Santa Clara County had North Valley Baptist Church under surveillance:

Santa Clara County acknowledged in its cease and desist letter they had been sending agents into the church to spy on the congregation during worship services.

In his defence, the church’s pastor pointed to the Bible:

Pastor Jack Trieber said, “You can’t have any law against assembling in God’s house. None. I know we have a Constitutional right to worship, but we have a Higher Power that we answer to. I have a biblical mandate. We have obeyed authority in this church. We’ve always obeyed authority. But when local authority begins to disregard this authority, we go with this book right here,” he said pointing at the Bible.

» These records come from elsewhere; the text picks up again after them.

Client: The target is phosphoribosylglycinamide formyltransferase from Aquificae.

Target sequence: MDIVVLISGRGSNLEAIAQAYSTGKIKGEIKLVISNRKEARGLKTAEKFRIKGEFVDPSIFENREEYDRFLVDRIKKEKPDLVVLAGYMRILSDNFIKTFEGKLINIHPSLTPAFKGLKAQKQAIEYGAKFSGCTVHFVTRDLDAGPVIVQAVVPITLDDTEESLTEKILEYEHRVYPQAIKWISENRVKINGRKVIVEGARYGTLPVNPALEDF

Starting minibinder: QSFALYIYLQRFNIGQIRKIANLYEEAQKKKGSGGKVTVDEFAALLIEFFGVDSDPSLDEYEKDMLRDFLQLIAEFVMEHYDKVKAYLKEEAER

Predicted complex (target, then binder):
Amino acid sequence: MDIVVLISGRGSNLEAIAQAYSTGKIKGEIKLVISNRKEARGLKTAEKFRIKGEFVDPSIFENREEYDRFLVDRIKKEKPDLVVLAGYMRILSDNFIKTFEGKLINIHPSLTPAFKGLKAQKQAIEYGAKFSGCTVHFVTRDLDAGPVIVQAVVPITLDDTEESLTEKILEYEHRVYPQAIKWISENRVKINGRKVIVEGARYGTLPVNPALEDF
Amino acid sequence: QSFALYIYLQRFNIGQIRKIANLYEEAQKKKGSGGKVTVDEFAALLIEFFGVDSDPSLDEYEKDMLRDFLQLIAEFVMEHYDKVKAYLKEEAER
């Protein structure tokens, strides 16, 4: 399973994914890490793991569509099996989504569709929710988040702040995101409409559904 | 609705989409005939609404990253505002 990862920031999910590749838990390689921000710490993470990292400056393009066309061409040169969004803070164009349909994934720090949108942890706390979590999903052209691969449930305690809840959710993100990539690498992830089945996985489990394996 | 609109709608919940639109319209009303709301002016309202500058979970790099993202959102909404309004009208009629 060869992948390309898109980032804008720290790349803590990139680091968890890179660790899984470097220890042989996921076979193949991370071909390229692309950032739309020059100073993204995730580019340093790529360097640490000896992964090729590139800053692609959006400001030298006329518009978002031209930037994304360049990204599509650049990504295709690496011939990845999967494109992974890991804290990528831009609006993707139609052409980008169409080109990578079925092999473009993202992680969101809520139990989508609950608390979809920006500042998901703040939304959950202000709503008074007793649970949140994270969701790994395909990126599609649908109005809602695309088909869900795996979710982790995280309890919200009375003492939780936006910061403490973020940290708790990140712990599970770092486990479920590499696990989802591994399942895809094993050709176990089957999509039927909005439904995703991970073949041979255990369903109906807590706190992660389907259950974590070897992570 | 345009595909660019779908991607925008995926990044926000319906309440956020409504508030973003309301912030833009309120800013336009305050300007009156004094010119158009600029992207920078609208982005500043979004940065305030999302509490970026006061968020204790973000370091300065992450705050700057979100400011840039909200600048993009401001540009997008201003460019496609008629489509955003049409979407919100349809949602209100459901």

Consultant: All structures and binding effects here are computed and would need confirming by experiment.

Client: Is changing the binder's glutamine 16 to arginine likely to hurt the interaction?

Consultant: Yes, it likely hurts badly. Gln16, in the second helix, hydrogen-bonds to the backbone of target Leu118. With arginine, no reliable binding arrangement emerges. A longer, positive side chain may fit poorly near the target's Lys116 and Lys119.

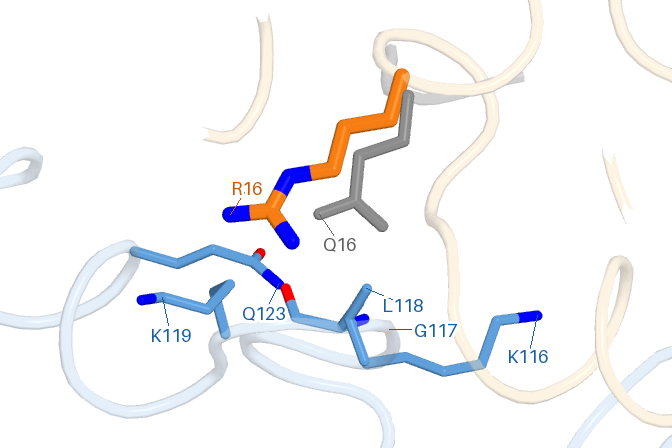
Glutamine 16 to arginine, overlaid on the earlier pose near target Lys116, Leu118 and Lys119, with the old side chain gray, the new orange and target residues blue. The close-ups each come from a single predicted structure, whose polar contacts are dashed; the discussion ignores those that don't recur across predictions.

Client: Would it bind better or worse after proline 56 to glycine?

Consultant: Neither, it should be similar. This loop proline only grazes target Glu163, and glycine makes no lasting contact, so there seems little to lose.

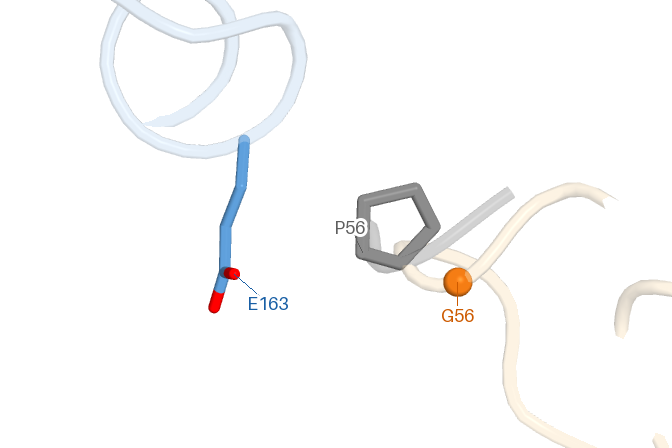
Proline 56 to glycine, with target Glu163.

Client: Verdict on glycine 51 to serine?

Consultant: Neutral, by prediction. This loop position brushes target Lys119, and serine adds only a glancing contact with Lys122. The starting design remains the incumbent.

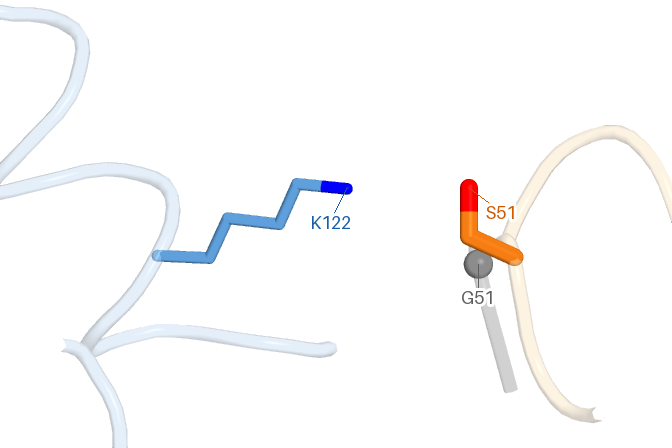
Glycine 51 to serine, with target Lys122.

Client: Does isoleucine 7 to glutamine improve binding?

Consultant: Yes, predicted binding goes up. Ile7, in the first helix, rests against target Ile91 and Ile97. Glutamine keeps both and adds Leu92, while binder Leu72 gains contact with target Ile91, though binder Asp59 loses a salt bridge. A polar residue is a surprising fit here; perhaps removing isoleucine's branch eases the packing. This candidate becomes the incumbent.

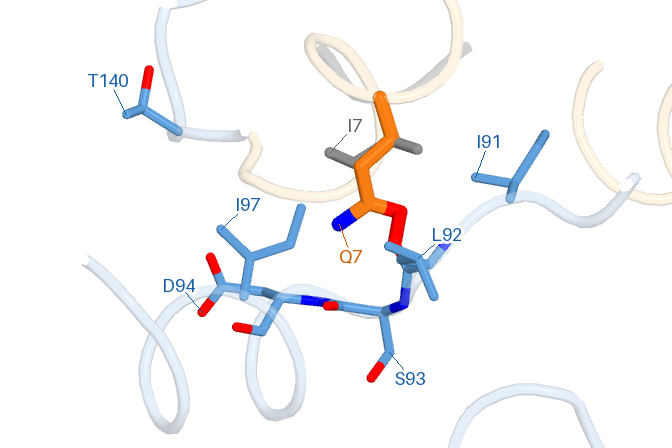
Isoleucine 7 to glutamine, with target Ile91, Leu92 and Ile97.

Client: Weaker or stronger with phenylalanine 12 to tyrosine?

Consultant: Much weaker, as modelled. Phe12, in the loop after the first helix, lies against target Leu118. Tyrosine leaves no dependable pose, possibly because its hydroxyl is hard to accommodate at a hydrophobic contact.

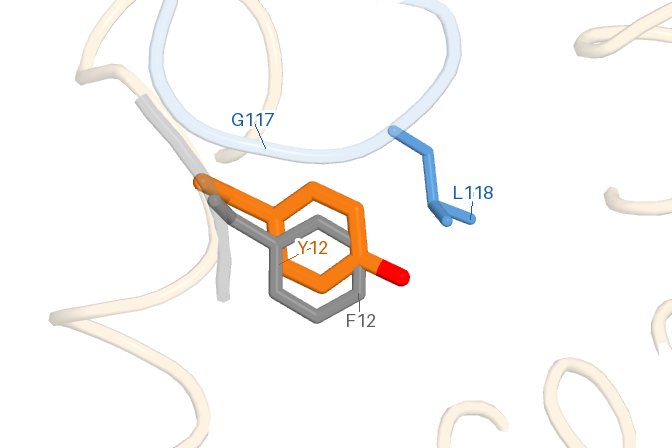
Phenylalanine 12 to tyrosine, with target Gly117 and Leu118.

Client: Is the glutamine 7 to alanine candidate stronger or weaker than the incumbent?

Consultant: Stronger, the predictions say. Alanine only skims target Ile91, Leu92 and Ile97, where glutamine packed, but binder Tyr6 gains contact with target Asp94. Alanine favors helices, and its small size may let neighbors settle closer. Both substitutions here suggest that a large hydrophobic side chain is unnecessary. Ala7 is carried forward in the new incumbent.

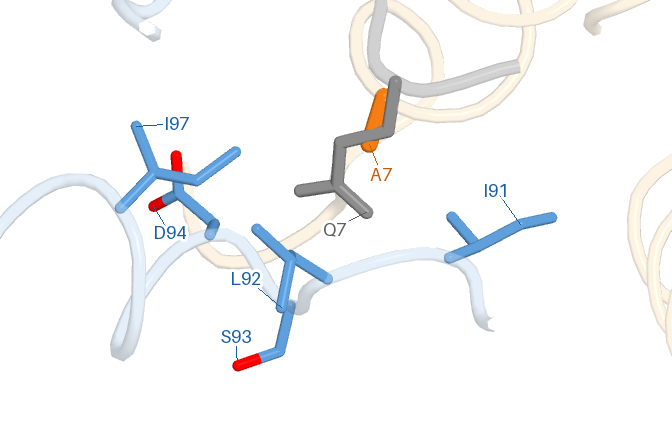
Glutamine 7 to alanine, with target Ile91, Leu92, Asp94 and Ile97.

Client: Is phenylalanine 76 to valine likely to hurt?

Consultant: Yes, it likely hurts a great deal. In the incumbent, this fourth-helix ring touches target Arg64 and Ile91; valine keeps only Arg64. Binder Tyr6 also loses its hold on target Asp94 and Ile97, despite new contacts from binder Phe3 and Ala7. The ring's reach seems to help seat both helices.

This is the crazy situation that Newsom has created during the coronavirus outbreak. You can meet in church for anything except worship:

Gov. Newsom’s orders allow the church to feed, shelter, and provide social services, but the same people in the same building cannot worship. In order words, non-religious services are acceptable but religious services are banned. People can receive food, but not take communion. People can be housed overnight, but cannot hold a short worship service, Bible study, or meet for prayer. People can receive counseling to find work but cannot be counseled on finding eternal life.

Liberty Counsel Founder and Chairman Mat Staver said, “The same governor who encourages mass protests, bans all worship and is now fining churches for their right to assemble and worship. The same governor who says the church can meet for secular services, bans the church from having religious worship. This unconstitutional hostility against religious worship must end.”

Absolutely. I could not agree more.

Thank you, H E, for another excellent comment. The quotes from LifeNews.com reinforce your salient and important points on this topic.

It is cruel that, during a time when church becomes even more important during a life and death health situation, California’s governor forbids his residents from seeking communal solace in God and in Jesus Christ.